**THE PROBLEM:**
Copy out each line below containing "ring".

[MATERIAL FOR THIS EXERCISE — start]

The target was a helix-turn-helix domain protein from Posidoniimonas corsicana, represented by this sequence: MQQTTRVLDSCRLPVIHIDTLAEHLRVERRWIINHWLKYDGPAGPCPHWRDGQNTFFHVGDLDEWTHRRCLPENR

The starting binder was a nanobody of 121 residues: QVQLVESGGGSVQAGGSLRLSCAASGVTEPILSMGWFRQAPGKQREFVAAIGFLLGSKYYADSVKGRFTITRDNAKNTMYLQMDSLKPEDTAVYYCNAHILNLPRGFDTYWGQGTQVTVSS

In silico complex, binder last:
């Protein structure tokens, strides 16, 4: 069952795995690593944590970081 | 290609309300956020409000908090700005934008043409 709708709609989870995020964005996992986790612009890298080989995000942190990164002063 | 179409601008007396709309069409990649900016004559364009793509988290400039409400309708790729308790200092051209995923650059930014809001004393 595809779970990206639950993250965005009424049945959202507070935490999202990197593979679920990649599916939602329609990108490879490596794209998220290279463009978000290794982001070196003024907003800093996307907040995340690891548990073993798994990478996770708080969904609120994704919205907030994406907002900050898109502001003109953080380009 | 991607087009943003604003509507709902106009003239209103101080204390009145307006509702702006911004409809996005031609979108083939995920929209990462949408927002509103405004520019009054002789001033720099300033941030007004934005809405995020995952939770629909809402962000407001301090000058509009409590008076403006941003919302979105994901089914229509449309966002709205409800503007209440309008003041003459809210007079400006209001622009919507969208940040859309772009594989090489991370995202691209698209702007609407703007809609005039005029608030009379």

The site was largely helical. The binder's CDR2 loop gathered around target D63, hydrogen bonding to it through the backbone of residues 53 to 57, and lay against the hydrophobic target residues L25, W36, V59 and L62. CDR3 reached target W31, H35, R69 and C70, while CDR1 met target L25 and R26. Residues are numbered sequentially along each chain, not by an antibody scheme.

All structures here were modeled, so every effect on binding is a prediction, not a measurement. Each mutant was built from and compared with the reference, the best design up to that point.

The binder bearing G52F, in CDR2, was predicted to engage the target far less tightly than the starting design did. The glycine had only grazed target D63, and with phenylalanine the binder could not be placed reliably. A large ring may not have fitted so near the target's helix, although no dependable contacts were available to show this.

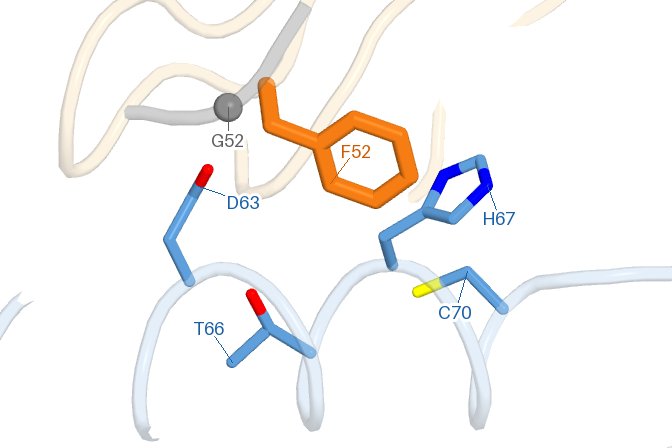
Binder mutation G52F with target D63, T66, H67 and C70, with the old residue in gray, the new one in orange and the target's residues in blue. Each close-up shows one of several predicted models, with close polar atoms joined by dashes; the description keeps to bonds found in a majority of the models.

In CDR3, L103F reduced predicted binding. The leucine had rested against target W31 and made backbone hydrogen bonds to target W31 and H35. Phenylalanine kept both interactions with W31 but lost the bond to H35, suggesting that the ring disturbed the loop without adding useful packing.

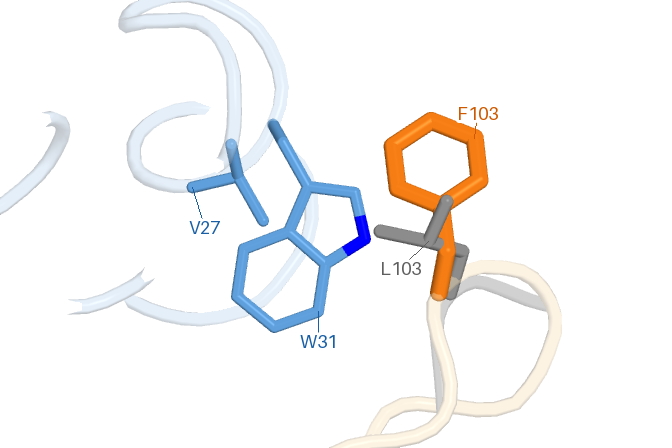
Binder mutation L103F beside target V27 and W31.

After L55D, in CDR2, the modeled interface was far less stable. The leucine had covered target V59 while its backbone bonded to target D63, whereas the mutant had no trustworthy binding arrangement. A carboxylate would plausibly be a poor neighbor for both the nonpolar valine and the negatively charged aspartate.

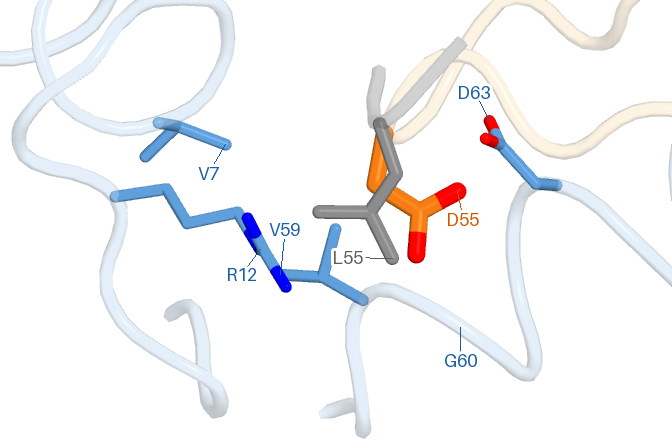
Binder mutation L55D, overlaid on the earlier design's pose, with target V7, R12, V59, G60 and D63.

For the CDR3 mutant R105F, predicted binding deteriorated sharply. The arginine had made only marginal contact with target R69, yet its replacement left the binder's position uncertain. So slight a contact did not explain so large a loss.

[MATERIAL FOR THIS EXERCISE — finish]

**WRITTEN SOLUTION:**
The binder bearing G52F, in CDR2, was predicted to engage the target far less tightly than the starting design did. The glycine had only grazed target D63, and with phenylalanine the binder could not be placed reliably. A large ring may not have fitted so near the target's helix, although no dependable contacts were available to show this.
In CDR3, L103F reduced predicted binding. The leucine had rested against target W31 and made backbone hydrogen bonds to target W31 and H35. Phenylalanine kept both interactions with W31 but lost the bond to H35, suggesting that the ring disturbed the loop without adding useful packing.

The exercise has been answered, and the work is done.